_WHAT THIS TASK INVOLVES_.
Copy word for word the lines in the records below, starting at the line with "## Candidate 2" and ending at the line with "Q: Up, down, or flat: where". Skip the pictures.
*** Opening of DATA TO PROCESS ***
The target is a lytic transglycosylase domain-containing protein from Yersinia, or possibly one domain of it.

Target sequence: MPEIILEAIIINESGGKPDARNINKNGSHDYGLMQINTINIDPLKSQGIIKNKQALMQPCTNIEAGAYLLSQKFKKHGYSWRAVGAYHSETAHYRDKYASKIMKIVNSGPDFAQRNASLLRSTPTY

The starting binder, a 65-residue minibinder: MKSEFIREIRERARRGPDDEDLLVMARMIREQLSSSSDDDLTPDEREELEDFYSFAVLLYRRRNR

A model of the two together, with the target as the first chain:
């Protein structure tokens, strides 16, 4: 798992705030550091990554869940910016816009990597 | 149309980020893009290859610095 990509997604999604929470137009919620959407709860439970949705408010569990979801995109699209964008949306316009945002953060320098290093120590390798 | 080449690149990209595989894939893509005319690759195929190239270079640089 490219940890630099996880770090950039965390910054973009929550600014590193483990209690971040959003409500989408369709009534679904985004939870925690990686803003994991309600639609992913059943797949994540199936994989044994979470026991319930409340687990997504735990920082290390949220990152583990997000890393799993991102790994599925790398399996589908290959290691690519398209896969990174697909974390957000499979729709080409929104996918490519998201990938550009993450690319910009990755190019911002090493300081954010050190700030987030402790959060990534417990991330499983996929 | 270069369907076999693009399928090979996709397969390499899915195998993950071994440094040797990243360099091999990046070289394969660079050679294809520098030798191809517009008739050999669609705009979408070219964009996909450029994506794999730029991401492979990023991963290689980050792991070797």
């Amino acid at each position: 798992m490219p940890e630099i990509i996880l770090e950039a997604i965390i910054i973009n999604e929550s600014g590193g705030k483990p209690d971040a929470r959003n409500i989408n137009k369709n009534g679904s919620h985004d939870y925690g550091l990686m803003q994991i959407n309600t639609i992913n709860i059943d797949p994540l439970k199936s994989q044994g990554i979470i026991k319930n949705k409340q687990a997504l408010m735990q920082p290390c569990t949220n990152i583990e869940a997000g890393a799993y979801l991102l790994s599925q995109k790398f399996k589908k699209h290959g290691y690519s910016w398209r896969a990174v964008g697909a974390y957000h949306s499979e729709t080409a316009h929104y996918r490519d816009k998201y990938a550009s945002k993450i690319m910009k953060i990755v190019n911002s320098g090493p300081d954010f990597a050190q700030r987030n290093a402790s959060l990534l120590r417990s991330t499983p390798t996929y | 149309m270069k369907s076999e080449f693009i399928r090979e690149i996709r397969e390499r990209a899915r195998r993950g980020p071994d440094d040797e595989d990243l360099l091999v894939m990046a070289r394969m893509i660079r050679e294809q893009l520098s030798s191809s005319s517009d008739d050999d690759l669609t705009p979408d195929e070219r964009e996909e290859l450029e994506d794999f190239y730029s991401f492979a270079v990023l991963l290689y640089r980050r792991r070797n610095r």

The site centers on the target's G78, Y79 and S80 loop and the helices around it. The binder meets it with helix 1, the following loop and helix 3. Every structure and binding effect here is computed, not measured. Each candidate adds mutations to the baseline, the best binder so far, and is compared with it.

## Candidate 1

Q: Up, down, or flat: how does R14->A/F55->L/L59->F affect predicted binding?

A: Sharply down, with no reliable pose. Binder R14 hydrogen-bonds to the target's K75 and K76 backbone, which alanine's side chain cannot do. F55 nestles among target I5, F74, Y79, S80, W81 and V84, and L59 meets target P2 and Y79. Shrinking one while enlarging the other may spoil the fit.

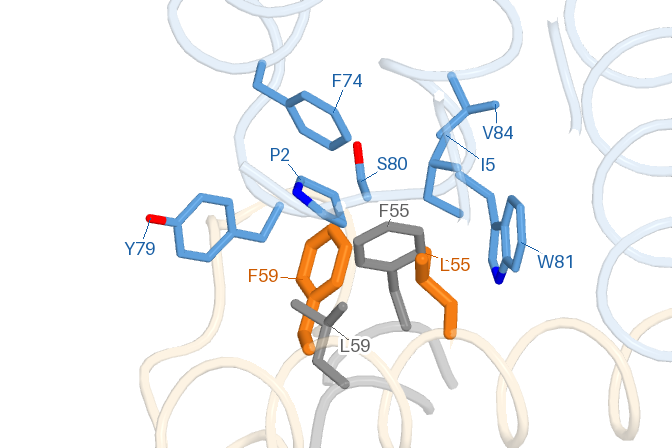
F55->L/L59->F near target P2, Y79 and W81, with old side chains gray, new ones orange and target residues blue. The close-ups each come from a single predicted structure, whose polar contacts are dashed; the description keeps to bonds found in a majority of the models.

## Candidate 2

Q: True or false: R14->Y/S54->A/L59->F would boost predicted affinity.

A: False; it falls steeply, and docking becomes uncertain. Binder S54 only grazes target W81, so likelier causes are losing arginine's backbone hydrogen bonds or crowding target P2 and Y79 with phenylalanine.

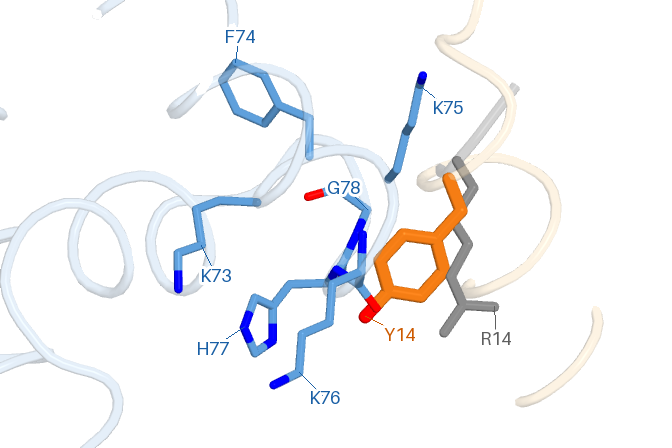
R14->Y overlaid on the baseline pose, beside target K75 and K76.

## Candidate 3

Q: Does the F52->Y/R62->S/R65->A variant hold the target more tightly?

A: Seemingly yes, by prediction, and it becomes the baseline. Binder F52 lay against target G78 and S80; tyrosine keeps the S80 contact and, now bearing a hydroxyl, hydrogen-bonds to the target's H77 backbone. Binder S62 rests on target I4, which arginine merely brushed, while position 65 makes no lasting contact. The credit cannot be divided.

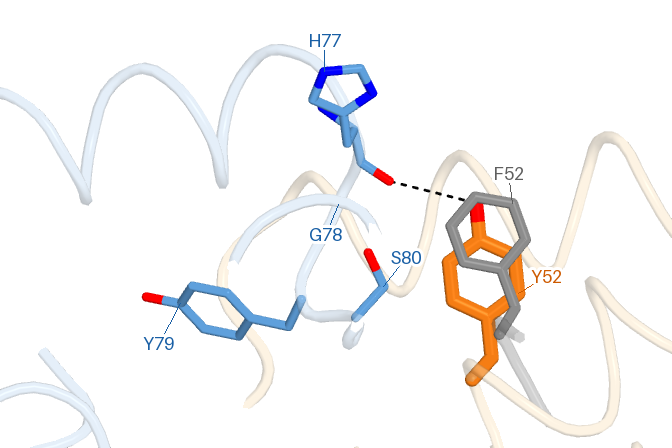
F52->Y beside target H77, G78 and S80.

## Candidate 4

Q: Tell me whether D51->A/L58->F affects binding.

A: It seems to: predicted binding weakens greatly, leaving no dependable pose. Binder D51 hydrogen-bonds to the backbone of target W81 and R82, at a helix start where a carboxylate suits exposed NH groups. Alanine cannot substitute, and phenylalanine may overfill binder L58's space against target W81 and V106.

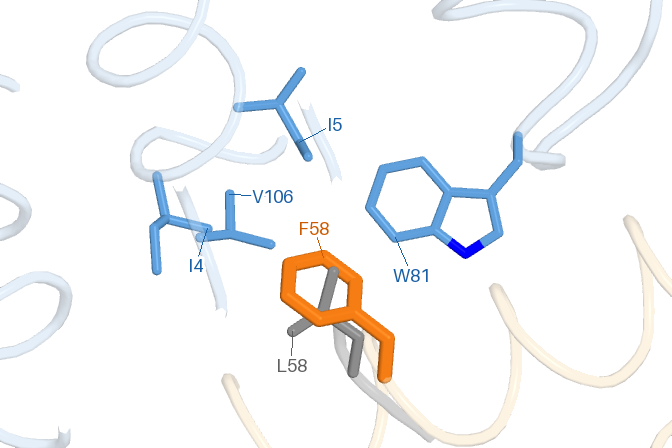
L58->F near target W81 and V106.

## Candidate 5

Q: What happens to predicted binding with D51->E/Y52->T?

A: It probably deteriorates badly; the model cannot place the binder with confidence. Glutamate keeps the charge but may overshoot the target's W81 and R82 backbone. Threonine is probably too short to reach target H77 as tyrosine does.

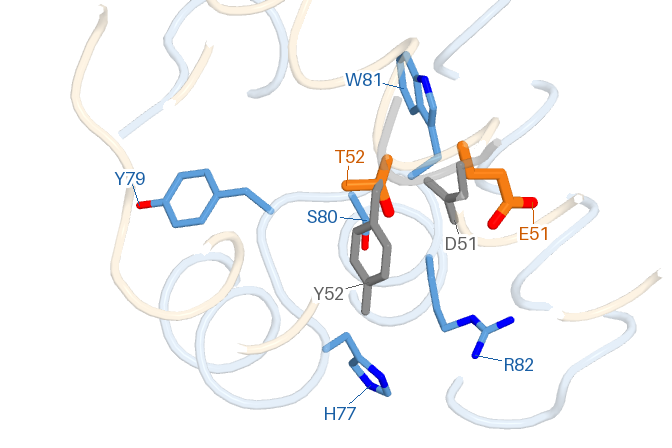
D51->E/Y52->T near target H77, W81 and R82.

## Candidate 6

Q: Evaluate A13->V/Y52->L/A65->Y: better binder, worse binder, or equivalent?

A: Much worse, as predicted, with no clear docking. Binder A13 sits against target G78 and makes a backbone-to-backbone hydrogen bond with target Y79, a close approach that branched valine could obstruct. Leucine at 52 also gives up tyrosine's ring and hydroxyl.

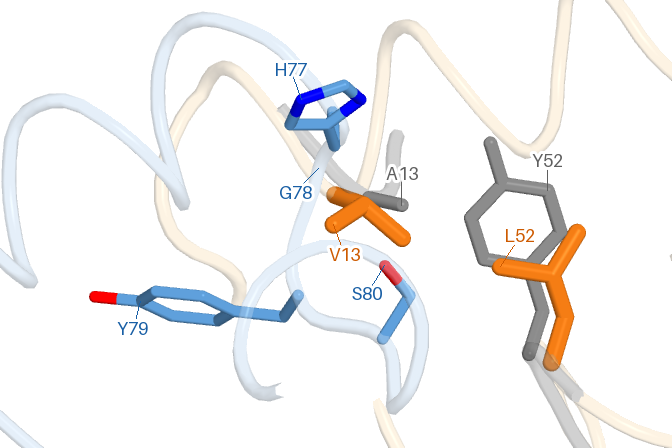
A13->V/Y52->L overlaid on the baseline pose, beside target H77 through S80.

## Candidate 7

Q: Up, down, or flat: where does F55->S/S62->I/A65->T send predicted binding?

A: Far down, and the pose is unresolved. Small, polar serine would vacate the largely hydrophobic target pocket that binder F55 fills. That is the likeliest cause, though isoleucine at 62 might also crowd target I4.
*** Close of DATA TO PROCESS ***
*** Opening of DATA TO PROCESS ***
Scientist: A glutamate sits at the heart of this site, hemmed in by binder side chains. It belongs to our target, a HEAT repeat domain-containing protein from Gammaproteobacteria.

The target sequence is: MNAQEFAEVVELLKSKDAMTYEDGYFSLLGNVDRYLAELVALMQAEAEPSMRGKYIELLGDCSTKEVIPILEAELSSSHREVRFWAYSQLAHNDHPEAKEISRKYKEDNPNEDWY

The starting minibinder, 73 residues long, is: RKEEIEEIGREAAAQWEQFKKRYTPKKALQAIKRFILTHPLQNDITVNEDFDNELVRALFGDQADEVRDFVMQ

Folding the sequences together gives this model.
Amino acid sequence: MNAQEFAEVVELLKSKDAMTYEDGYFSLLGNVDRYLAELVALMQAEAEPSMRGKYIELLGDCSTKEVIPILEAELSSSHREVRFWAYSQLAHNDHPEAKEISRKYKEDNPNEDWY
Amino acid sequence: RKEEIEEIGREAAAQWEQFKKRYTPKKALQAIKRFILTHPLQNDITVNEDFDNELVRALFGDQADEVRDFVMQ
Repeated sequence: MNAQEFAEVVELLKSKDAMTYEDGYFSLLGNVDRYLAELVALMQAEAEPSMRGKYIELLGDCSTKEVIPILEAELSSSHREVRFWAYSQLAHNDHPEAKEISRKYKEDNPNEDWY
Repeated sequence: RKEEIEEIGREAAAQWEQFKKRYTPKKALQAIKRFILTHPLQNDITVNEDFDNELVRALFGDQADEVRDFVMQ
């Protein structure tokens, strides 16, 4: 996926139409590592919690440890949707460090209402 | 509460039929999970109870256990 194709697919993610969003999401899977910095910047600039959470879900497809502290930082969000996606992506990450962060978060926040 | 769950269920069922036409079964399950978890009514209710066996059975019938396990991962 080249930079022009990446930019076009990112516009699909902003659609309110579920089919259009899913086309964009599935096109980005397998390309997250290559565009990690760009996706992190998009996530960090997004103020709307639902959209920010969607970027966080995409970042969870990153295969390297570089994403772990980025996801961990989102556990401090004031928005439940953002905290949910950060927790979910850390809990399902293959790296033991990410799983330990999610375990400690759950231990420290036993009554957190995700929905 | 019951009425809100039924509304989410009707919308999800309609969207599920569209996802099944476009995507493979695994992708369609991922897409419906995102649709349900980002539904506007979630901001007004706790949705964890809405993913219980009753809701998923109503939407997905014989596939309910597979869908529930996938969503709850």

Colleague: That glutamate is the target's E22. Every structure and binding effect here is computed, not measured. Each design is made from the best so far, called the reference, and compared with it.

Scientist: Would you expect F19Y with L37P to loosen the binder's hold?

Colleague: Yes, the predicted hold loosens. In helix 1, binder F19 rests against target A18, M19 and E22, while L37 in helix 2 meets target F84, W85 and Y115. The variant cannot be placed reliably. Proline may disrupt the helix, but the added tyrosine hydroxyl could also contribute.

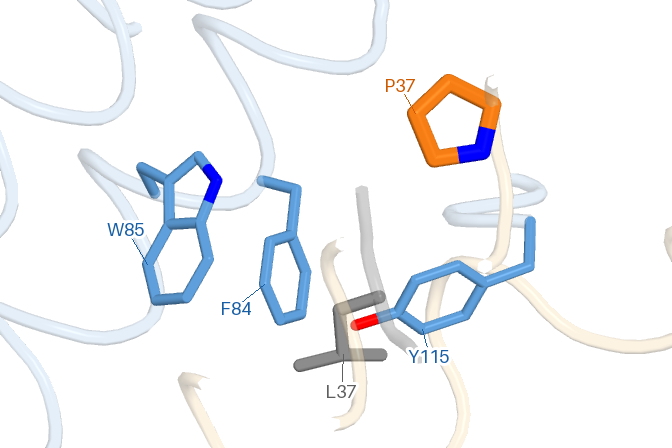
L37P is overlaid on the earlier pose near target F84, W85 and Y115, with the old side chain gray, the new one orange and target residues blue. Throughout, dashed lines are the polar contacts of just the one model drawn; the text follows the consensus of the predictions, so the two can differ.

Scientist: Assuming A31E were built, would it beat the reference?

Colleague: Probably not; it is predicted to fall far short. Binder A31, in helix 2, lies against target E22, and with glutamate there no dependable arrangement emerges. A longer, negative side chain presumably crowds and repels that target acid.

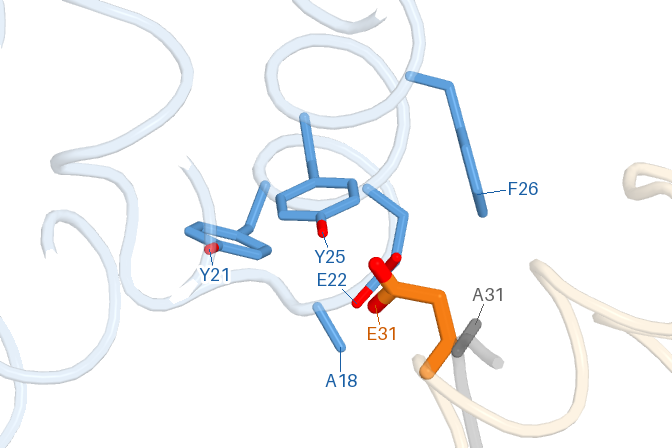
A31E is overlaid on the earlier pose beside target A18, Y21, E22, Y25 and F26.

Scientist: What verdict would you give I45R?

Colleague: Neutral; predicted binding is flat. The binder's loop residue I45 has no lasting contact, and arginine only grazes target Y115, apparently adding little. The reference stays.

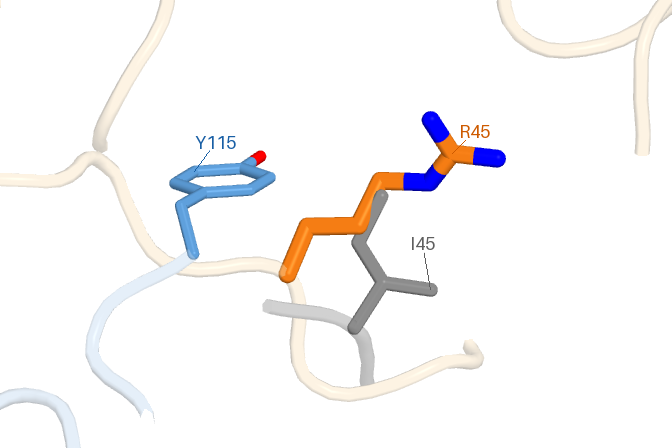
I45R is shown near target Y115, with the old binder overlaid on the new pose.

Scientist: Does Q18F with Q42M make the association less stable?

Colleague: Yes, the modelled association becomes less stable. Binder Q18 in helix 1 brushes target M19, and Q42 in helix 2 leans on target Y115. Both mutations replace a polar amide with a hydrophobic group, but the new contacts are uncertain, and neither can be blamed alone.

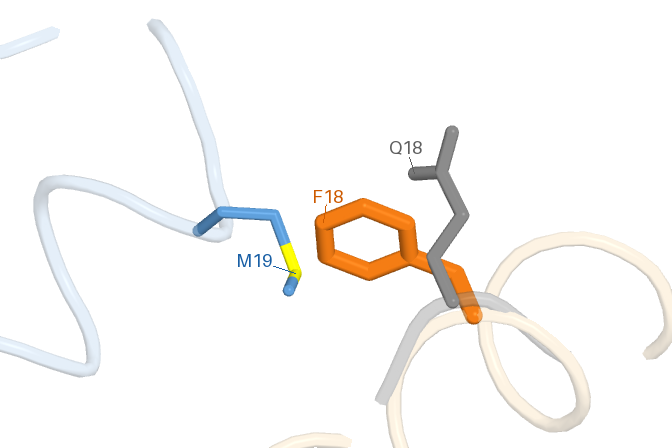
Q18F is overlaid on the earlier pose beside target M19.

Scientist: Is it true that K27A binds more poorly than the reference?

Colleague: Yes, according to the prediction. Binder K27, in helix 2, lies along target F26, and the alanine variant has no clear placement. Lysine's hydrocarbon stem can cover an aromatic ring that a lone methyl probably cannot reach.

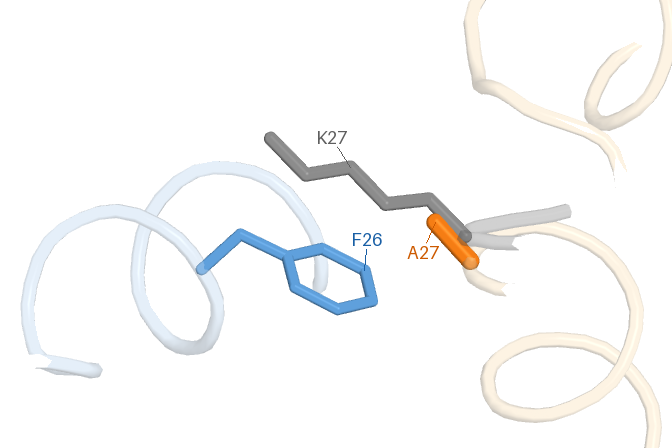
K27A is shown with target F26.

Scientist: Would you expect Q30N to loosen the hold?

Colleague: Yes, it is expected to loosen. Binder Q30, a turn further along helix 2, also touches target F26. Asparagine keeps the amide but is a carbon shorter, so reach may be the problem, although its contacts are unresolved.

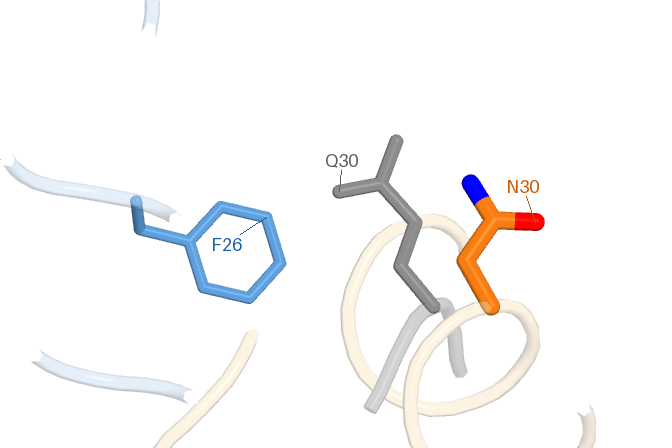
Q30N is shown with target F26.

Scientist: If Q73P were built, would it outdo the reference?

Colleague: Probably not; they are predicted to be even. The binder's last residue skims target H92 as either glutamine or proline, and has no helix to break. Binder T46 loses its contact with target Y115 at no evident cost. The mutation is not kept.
*** Close of DATA TO PROCESS ***
*** Opening of DATA TO PROCESS ***
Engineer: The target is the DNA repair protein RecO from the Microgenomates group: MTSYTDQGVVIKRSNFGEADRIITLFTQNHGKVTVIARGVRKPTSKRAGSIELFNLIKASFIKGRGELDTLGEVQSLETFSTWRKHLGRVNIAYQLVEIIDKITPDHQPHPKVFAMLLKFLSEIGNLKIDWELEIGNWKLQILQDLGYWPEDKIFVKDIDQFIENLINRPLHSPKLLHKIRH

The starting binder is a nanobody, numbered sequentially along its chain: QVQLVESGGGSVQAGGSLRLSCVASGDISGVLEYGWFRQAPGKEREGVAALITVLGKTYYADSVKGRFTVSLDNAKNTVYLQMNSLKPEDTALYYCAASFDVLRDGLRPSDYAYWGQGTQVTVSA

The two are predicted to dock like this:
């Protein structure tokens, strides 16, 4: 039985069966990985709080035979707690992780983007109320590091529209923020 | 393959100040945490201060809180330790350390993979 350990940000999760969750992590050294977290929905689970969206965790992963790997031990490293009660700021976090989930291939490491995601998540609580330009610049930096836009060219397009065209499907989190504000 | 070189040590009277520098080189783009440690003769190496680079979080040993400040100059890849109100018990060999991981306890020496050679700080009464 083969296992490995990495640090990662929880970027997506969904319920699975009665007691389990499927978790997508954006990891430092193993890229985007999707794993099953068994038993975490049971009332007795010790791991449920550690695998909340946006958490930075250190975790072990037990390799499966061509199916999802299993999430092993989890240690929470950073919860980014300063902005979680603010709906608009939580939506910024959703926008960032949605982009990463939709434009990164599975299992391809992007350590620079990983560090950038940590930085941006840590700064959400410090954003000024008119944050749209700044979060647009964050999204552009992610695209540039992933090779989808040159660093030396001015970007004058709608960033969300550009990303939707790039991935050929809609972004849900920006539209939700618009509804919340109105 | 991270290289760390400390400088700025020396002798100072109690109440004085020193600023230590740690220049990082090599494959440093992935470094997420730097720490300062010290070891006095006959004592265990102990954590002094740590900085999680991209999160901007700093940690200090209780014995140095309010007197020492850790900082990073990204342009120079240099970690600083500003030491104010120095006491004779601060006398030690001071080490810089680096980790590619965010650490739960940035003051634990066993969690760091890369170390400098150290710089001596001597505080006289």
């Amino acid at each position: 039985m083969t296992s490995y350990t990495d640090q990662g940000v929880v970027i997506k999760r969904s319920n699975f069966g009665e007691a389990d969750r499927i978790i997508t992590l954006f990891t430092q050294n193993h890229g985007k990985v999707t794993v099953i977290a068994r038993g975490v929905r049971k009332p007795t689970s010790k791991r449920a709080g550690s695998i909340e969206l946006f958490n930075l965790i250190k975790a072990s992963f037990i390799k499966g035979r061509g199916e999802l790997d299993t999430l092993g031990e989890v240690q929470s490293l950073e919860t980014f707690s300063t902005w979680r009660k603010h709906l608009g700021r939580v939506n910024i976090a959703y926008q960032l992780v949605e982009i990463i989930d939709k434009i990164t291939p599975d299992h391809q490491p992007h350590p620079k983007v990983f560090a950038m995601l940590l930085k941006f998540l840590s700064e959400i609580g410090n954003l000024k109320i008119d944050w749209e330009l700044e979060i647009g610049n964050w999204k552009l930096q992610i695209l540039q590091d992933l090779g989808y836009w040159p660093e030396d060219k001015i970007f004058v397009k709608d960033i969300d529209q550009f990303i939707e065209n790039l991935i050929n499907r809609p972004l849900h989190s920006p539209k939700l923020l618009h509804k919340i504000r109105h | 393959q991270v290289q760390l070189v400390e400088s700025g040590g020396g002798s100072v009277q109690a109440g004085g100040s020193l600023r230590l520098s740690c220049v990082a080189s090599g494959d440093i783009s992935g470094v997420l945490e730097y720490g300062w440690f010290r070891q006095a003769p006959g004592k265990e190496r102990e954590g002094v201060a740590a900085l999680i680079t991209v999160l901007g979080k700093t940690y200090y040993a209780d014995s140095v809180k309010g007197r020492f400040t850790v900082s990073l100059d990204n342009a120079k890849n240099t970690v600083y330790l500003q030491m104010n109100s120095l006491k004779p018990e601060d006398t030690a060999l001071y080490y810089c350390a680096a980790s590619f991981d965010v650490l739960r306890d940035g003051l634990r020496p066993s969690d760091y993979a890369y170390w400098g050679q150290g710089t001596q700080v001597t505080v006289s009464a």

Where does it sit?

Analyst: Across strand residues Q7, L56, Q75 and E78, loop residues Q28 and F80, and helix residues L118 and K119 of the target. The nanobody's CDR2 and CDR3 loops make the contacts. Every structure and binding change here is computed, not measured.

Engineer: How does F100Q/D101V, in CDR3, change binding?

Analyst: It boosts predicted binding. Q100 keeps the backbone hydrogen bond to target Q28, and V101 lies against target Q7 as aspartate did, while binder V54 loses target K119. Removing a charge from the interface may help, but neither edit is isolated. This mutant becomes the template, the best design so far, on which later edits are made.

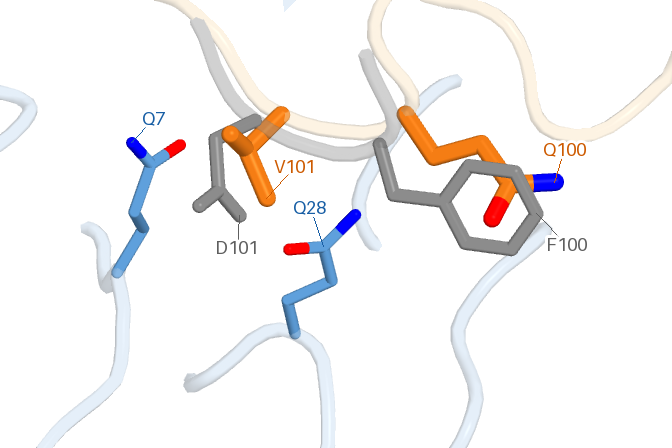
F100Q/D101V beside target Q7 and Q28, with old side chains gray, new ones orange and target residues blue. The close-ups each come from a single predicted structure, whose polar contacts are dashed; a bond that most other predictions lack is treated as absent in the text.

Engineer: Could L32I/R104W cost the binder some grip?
*** Close of DATA TO PROCESS ***
_TASK ANSWER_.
## Candidate 2

Q: True or false: R14->Y/S54->A/L59->F would boost predicted affinity.

A: False; it falls steeply, and docking becomes uncertain. Binder S54 only grazes target W81, so likelier causes are losing arginine's backbone hydrogen bonds or crowding target P2 and Y79 with phenylalanine.

R14->Y overlaid on the baseline pose, beside target K75 and K76.

## Candidate 3

Q: Does the F52->Y/R62->S/R65->A variant hold the target more tightly?

A: Seemingly yes, by prediction, and it becomes the baseline. Binder F52 lay against target G78 and S80; tyrosine keeps the S80 contact and, now bearing a hydroxyl, hydrogen-bonds to the target's H77 backbone. Binder S62 rests on target I4, which arginine merely brushed, while position 65 makes no lasting contact. The credit cannot be divided.

F52->Y beside target H77, G78 and S80.

## Candidate 4

Q: Tell me whether D51->A/L58->F affects binding.

A: It seems to: predicted binding weakens greatly, leaving no dependable pose. Binder D51 hydrogen-bonds to the backbone of target W81 and R82, at a helix start where a carboxylate suits exposed NH groups. Alanine cannot substitute, and phenylalanine may overfill binder L58's space against target W81 and V106.

L58->F near target W81 and V106.

## Candidate 5

Q: What happens to predicted binding with D51->E/Y52->T?

A: It probably deteriorates badly; the model cannot place the binder with confidence. Glutamate keeps the charge but may overshoot the target's W81 and R82 backbone. Threonine is probably too short to reach target H77 as tyrosine does.

D51->E/Y52->T near target H77, W81 and R82.

## Candidate 6

Q: Evaluate A13->V/Y52->L/A65->Y: better binder, worse binder, or equivalent?

A: Much worse, as predicted, with no clear docking. Binder A13 sits against target G78 and makes a backbone-to-backbone hydrogen bond with target Y79, a close approach that branched valine could obstruct. Leucine at 52 also gives up tyrosine's ring and hydroxyl.

A13->V/Y52->L overlaid on the baseline pose, beside target H77 through S80.

## Candidate 7

Q: Up, down, or flat: where does F55->S/S62->I/A65->T send predicted binding?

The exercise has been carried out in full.